Der Euro ist aber auch - und das ist ganz wichtig! - ein Instrument, das Druck in Richtung verstärkter politischer Integration in der Europäischen Union ausüben wird. Denn ich kann mir nicht vorstellen, daß der Euro gemeinsam mit der Europäischen Zentralbank lange ohne entsprechende politische Koordinierungsmaßnahmen alleine bestehen wird können. Das heißt, es wird Druck auf verstärkte politische Integration geben. Das erachte ich nicht nur als einen notwendigen, sondern auch als einen höchst positiven Prozeß. (Beifall bei der SPÖ.)

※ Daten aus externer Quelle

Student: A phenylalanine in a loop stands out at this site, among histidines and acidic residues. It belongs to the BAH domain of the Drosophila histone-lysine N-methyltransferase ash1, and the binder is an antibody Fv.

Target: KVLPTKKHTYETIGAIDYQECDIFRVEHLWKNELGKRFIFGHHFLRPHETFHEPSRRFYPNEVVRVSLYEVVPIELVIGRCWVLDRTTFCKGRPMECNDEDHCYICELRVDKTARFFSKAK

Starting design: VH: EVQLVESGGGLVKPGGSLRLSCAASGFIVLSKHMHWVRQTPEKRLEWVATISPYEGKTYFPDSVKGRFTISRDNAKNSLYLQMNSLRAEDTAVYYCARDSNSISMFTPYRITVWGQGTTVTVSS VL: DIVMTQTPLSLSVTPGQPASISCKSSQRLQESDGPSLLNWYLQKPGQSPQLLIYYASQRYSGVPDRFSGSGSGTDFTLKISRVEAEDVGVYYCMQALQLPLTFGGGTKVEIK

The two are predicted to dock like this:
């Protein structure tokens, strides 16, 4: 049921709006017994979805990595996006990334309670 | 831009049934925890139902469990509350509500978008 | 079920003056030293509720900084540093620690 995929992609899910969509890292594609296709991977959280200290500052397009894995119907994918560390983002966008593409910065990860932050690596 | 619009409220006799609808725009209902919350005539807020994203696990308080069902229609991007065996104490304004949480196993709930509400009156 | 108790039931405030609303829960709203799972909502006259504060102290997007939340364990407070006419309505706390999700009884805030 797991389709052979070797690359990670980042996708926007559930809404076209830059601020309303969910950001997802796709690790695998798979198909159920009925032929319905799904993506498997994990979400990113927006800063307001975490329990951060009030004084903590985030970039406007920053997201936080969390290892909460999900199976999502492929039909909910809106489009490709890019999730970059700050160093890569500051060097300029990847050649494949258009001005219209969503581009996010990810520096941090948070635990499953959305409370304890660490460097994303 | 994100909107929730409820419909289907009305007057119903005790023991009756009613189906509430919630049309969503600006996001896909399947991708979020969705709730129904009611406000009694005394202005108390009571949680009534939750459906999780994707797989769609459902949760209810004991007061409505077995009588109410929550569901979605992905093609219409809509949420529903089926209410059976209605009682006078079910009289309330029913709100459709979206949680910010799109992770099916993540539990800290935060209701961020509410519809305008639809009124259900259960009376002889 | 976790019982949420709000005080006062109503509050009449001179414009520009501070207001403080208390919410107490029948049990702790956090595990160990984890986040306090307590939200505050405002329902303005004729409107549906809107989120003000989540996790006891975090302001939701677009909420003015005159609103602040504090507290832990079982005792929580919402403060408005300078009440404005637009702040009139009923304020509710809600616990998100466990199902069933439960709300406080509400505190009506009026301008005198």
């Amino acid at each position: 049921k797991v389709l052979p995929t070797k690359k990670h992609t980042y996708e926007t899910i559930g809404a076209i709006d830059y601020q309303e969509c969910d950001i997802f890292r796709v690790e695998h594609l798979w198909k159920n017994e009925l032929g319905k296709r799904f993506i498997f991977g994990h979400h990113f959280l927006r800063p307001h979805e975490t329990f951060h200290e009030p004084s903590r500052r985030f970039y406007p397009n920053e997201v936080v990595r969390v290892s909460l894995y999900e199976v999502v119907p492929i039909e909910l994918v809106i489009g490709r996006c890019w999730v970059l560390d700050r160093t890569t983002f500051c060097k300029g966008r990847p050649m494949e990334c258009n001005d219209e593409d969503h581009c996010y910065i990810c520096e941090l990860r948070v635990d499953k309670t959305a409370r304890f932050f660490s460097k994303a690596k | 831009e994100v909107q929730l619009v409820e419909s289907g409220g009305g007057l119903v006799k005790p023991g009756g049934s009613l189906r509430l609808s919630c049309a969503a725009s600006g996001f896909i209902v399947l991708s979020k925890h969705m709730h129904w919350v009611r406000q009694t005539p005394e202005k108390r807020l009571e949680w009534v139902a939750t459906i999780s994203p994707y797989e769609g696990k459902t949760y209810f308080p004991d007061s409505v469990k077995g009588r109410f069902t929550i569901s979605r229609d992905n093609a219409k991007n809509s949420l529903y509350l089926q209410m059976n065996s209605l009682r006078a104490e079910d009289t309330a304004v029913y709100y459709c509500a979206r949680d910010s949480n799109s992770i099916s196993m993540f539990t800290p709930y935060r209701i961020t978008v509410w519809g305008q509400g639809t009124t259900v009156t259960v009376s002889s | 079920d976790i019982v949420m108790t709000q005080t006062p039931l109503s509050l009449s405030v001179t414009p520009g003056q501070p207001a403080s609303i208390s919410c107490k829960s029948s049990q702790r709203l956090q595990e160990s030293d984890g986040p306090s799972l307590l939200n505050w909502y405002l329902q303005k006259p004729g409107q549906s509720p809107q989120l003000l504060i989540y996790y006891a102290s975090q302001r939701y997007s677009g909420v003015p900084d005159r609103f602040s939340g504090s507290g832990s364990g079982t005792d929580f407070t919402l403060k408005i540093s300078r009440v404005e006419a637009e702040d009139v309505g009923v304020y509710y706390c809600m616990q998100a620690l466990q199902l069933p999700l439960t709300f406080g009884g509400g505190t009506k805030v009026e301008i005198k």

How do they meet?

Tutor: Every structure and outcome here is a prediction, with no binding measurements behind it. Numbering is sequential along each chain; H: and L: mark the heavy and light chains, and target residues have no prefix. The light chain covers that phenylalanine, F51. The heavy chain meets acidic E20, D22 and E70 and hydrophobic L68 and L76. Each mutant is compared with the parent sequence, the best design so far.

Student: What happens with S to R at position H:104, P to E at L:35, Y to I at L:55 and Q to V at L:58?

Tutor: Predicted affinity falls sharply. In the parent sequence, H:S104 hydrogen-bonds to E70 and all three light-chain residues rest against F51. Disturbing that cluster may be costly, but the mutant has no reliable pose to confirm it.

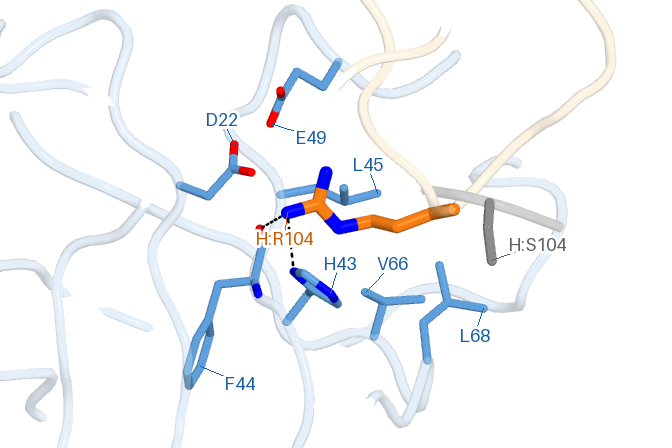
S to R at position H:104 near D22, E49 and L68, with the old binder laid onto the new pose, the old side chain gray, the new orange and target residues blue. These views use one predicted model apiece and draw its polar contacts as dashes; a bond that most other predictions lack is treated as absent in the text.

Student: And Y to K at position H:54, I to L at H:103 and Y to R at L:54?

Meine sehr verehrten Damen und Herren! Es wurden in der heutigen Debatte von einigen Vertretern der Freiheitlichen Partei Aussagen gemacht, die vom Finanzminister bereits in geeigneter Art und Weise qualifiziert wurden. Kollege Trattner hat auf die großen Verdienste der Freiheitlichen in der Debatte um den Euro hingewiesen. Was ist dazu zu sagen? - Zu fordern, weniger Beiträge innerhalb der Europäischen Union zahlen zu wollen, ist keine allzu große Kunst. Bedeutend schwieriger ist es jedoch, in einer solidarischen Aktion innerhalb der Europäischen Union diese niedrigeren Beiträge auch durchzusetzen und zu verhandeln.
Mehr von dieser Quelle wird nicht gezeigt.